▶ _REQUIRED WORK_: Once you reach the line that holds "F15->L among target A34, M39, I57 and I59." in the listing below, output it and every line after it through the line that holds "## Helix 2 and", word for word.
*** DATA ***
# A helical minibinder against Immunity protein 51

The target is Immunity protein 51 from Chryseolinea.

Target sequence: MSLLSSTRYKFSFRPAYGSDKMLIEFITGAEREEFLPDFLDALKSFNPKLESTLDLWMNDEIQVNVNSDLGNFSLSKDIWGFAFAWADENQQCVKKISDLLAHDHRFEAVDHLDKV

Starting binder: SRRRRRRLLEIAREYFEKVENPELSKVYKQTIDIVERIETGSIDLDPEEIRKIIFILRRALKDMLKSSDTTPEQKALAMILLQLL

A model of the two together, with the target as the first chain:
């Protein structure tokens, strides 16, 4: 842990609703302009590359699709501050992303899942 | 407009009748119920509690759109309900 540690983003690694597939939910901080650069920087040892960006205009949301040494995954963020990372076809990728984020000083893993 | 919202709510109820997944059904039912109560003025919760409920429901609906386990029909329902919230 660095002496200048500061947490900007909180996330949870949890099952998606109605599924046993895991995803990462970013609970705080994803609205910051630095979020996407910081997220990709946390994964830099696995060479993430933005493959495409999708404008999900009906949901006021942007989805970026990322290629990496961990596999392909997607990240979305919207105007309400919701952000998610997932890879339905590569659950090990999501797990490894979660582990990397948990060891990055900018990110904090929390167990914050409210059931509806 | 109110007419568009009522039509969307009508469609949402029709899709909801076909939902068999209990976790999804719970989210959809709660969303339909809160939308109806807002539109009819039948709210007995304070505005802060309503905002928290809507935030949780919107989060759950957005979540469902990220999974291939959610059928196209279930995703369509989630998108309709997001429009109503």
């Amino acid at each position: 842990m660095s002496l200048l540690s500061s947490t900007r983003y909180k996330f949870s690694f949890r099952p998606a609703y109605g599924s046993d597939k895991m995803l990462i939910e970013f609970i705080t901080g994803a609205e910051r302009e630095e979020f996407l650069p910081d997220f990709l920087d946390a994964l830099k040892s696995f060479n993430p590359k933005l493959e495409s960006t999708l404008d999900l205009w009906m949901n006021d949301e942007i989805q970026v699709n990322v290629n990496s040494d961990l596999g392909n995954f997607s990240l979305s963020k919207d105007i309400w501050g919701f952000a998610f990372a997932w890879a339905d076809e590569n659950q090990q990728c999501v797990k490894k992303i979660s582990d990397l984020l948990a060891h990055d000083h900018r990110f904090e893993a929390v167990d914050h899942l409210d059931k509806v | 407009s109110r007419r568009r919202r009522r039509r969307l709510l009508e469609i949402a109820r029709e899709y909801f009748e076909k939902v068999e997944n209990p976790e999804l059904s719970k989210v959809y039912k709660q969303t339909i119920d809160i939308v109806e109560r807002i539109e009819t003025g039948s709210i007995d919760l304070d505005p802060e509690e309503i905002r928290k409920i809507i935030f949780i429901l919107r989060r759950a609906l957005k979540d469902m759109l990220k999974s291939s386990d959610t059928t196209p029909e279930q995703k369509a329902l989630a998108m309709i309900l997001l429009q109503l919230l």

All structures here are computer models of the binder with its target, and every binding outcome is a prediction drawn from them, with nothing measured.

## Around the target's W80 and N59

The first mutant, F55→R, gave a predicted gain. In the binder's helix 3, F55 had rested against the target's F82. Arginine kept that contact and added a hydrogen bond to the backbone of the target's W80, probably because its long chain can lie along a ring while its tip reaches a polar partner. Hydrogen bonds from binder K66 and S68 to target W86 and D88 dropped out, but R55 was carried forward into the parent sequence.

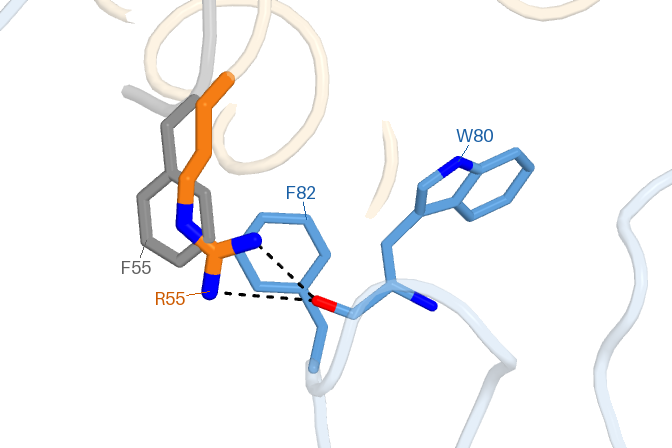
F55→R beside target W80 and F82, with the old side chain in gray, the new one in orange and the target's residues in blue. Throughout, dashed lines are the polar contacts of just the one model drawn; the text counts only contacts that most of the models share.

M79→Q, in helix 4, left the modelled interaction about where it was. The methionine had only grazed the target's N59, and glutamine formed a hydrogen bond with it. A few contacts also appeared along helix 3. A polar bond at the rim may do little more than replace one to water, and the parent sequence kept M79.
*** End of DATA ***
*** DATA ***
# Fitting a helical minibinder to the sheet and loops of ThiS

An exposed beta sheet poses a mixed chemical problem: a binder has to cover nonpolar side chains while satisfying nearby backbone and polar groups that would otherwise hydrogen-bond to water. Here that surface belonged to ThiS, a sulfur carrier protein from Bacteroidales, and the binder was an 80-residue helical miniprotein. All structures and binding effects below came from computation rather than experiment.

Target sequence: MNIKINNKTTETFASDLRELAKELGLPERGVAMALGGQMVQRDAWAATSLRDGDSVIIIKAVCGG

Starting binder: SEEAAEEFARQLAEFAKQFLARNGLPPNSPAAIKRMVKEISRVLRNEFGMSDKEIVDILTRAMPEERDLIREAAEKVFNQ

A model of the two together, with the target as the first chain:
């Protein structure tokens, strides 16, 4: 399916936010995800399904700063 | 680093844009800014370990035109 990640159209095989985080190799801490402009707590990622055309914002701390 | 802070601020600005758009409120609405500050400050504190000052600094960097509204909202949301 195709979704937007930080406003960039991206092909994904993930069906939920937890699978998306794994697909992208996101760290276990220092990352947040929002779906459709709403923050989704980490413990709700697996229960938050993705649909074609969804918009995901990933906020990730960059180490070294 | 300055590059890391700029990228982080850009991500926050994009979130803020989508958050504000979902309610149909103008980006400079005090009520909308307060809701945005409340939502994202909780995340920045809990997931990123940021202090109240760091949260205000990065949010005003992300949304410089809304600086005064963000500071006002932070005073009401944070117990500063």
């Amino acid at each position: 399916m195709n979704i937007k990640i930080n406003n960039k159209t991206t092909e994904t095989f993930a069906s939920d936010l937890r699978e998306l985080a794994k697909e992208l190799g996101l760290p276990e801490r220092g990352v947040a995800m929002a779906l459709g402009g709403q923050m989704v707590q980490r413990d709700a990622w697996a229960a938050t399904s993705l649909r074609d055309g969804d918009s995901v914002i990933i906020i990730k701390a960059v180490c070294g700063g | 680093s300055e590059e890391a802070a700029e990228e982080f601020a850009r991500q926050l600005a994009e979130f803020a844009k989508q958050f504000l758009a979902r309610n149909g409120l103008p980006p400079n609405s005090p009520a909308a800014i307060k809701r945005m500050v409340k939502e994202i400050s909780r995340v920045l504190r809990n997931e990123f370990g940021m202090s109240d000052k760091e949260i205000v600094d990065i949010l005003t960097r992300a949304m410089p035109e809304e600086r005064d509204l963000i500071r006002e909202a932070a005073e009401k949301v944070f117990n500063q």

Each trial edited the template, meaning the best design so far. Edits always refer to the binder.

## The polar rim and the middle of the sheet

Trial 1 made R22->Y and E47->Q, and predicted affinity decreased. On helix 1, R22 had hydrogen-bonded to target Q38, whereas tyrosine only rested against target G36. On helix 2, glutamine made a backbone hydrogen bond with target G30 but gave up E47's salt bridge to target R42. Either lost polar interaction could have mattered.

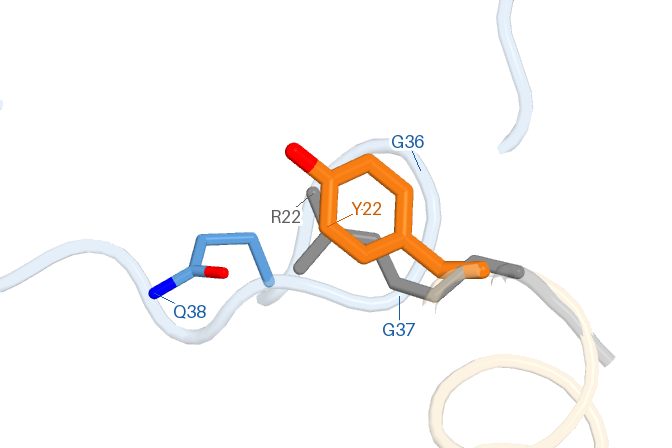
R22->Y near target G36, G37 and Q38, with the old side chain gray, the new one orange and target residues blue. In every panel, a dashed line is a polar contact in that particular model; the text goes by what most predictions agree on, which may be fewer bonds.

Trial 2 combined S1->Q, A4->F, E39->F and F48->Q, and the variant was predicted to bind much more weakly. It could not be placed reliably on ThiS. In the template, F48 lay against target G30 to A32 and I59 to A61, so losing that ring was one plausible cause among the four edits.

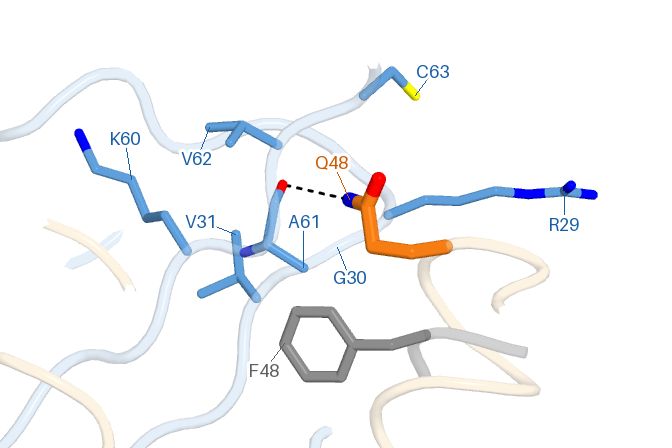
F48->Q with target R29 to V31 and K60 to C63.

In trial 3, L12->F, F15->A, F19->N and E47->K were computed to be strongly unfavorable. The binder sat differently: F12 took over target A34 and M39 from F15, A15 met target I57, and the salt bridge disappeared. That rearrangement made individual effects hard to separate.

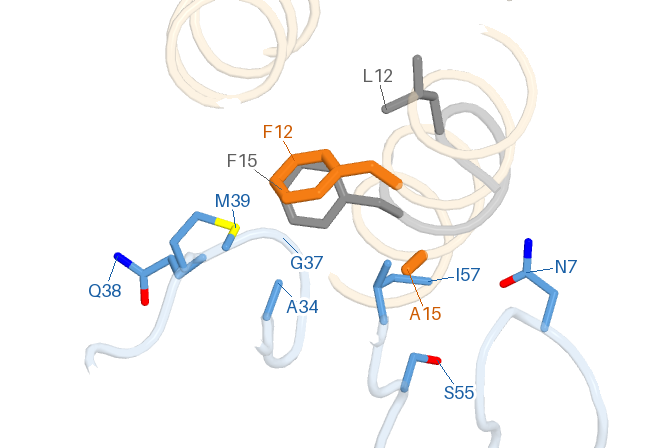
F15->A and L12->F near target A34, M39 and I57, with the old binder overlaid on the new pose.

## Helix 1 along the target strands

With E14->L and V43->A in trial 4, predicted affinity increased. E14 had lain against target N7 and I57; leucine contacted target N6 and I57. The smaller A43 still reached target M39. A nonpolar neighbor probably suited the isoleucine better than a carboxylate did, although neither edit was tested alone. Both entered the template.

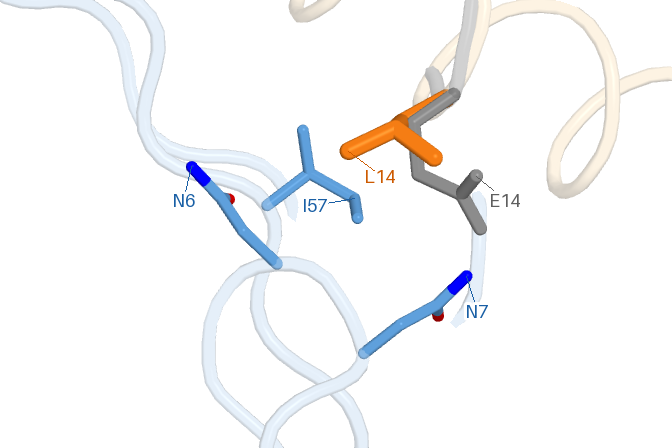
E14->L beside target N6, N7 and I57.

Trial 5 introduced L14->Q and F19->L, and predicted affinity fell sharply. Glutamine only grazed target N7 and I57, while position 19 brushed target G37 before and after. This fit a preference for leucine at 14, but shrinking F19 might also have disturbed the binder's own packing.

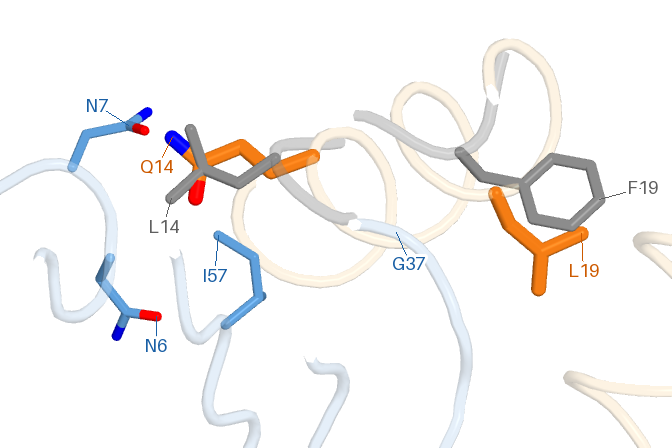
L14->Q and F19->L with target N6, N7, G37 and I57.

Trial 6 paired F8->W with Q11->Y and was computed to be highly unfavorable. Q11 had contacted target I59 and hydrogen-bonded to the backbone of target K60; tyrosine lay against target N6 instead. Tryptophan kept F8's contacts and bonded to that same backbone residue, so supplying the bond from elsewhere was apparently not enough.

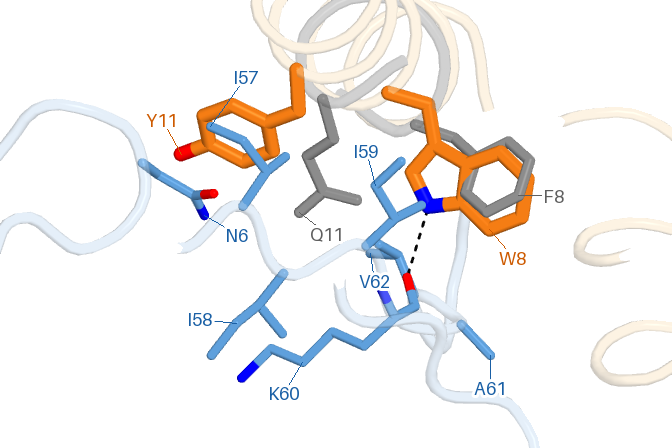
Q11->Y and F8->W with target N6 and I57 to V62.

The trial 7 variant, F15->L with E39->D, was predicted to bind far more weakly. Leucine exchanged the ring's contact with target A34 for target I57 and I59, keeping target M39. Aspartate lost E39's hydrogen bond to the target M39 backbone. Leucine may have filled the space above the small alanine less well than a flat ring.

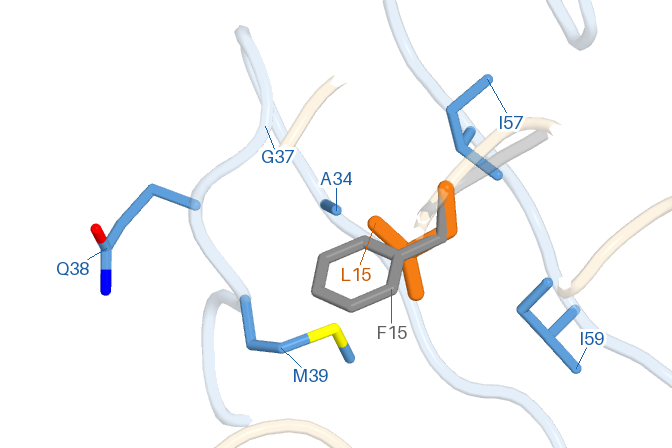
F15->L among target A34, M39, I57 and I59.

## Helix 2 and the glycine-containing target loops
*** End of DATA ***
*** DATA ***
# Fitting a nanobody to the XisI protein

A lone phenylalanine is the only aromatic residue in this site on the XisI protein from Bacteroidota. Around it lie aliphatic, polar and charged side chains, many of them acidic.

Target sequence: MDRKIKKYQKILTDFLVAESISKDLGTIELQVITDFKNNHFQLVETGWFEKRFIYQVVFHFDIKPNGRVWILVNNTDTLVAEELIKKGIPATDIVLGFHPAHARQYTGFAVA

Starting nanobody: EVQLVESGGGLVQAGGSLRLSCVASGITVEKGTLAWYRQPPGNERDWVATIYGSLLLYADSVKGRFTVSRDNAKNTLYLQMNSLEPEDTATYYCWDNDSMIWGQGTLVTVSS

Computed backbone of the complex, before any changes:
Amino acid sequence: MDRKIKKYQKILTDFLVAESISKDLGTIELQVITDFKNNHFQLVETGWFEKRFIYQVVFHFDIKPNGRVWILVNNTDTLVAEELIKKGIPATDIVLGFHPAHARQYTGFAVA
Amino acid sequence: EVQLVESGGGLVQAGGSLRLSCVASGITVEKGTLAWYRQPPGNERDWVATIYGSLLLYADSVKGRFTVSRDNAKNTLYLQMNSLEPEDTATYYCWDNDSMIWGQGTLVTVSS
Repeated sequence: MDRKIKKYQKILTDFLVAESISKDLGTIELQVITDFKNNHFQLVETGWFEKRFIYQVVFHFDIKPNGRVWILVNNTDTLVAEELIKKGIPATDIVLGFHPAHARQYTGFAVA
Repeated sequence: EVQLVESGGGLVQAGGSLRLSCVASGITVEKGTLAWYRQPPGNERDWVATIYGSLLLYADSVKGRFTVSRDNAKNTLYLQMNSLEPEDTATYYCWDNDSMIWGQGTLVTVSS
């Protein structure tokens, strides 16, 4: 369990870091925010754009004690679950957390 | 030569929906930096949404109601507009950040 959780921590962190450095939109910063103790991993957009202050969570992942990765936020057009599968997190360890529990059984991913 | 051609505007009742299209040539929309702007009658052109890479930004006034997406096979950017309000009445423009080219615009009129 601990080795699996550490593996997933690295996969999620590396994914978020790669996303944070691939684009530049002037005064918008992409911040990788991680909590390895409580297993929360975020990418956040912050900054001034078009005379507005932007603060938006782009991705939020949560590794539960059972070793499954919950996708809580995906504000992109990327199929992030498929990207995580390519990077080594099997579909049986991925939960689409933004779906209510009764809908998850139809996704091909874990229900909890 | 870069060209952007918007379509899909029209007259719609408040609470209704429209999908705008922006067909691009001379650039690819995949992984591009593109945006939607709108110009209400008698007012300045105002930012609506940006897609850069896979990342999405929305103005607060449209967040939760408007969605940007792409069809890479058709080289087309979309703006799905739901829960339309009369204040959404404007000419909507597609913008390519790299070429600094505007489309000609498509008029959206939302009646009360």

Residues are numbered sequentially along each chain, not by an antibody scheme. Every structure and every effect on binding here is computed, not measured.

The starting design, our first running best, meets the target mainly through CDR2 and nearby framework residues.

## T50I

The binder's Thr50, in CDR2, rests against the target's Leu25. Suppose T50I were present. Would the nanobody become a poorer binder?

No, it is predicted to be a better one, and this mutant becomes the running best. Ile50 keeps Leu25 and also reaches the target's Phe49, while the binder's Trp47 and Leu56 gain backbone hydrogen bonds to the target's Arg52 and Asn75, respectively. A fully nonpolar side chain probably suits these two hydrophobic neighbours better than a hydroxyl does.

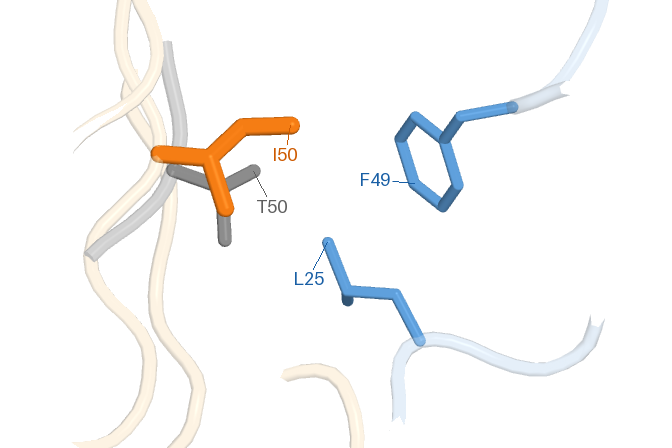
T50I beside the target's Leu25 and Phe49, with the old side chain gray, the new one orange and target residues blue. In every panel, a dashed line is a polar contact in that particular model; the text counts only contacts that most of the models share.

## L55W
*** End of DATA ***
▶ _YOUR RESPONSE_:
F15->L among target A34, M39, I57 and I59.

## Helix 2 and the glycine-containing target loops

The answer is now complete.